[Record excerpts — start]
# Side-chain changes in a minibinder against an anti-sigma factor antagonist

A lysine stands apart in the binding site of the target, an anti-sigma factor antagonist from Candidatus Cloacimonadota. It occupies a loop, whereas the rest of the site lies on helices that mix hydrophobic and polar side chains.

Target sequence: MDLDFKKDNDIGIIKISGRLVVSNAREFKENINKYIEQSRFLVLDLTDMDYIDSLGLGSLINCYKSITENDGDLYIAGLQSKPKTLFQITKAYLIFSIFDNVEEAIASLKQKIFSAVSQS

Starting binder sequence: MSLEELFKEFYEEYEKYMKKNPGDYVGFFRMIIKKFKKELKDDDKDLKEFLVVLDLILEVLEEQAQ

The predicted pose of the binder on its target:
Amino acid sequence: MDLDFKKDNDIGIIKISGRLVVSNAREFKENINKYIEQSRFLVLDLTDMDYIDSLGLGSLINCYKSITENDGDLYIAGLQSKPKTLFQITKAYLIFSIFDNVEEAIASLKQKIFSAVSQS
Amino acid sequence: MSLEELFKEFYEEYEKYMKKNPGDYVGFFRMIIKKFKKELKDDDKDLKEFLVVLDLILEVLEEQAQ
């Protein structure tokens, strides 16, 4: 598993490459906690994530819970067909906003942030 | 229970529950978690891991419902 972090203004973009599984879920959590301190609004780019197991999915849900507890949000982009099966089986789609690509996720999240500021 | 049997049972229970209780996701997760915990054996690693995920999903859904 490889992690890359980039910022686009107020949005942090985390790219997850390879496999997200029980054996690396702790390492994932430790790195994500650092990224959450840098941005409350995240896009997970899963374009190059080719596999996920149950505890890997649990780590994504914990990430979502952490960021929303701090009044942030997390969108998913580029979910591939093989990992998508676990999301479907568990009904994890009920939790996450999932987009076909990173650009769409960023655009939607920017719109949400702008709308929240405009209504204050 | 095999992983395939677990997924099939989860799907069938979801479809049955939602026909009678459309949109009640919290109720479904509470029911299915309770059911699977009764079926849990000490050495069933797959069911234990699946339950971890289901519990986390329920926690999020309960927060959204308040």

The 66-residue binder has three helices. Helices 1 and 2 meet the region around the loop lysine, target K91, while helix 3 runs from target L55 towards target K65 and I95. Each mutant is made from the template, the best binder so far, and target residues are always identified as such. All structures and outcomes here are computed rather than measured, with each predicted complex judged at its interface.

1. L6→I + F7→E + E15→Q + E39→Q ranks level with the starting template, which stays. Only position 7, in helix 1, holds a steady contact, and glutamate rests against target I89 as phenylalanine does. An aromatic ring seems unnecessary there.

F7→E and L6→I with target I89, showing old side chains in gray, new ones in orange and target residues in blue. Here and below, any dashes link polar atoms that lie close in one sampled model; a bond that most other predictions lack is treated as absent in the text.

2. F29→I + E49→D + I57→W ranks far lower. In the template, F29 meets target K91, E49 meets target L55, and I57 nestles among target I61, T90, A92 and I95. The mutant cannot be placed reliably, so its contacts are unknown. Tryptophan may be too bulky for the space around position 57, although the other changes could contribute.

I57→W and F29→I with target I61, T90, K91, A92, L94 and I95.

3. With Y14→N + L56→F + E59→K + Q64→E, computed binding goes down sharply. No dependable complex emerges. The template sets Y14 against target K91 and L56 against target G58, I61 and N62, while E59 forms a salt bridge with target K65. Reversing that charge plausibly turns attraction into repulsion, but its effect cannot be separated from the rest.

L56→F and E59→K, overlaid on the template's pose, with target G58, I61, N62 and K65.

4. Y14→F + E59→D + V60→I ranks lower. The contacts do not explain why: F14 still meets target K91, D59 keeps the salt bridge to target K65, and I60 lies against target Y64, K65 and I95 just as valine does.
[Record excerpts — finish]
[Record excerpts — start]
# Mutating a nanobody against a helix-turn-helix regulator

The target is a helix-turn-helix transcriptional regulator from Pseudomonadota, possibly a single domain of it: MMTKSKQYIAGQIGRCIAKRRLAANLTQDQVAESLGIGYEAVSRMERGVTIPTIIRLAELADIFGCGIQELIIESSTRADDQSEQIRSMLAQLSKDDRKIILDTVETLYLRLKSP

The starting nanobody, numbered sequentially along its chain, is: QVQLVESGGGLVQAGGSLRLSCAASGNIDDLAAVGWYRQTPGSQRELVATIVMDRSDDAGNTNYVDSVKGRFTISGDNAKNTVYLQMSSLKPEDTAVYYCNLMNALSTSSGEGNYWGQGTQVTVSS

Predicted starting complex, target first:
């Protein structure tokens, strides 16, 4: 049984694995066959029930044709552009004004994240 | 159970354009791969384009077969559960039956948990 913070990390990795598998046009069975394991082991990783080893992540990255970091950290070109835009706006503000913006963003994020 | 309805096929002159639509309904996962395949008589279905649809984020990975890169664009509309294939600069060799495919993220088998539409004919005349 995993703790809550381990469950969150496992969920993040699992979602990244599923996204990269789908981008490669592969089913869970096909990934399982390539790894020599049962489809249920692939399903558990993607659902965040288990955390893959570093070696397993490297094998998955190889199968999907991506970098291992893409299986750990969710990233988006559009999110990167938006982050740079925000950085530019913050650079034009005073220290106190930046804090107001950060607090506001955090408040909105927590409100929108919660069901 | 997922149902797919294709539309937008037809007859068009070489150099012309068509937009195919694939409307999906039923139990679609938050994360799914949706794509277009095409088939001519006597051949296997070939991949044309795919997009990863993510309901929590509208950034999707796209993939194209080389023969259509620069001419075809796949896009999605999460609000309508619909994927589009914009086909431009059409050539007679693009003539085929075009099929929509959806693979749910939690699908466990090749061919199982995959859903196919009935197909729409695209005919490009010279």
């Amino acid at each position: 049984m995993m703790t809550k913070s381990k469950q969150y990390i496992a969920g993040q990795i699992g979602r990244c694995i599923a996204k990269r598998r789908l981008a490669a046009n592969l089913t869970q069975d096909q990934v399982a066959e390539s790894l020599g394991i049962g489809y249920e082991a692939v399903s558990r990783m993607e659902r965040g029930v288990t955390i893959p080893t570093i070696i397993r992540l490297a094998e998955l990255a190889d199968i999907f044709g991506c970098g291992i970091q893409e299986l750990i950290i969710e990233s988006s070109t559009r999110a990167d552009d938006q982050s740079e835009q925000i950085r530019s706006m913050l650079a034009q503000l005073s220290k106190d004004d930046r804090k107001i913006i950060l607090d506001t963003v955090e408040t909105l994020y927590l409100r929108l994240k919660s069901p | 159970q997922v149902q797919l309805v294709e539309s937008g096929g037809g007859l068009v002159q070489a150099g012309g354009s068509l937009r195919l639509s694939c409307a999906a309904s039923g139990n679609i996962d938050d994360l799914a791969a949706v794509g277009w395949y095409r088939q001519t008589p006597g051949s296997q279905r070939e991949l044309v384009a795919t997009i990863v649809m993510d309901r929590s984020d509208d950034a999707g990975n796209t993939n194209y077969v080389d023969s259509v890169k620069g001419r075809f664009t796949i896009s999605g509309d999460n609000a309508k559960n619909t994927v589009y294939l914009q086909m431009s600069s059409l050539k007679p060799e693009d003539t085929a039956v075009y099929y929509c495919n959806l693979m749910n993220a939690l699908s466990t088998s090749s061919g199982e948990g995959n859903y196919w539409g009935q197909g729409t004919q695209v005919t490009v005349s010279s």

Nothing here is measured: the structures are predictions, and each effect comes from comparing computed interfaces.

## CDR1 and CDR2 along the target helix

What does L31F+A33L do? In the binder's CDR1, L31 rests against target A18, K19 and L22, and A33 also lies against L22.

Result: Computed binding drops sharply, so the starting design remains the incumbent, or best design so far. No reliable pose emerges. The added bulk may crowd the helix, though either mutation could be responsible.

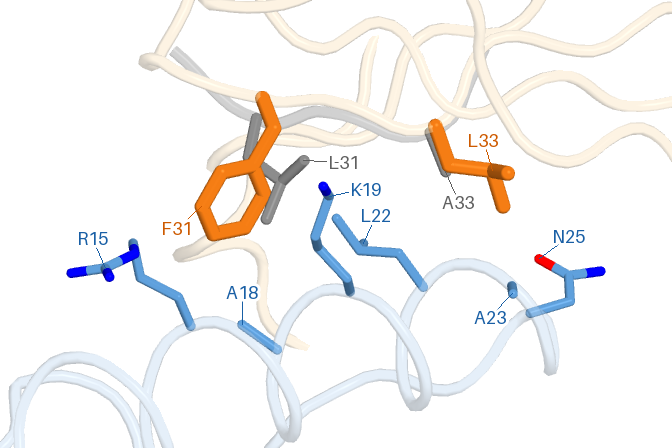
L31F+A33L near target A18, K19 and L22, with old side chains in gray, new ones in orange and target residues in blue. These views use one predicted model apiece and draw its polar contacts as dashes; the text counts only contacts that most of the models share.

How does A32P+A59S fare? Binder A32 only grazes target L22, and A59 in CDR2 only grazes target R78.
[Record excerpts — finish]
> Problem to work on
Return every line above in which the string "predictions" occurs.

> Solution
F7→E and L6→I with target I89, showing old side chains in gray, new ones in orange and target residues in blue. Here and below, any dashes link polar atoms that lie close in one sampled model; a bond that most other predictions lack is treated as absent in the text.
Nothing here is measured: the structures are predictions, and each effect comes from comparing computed interfaces.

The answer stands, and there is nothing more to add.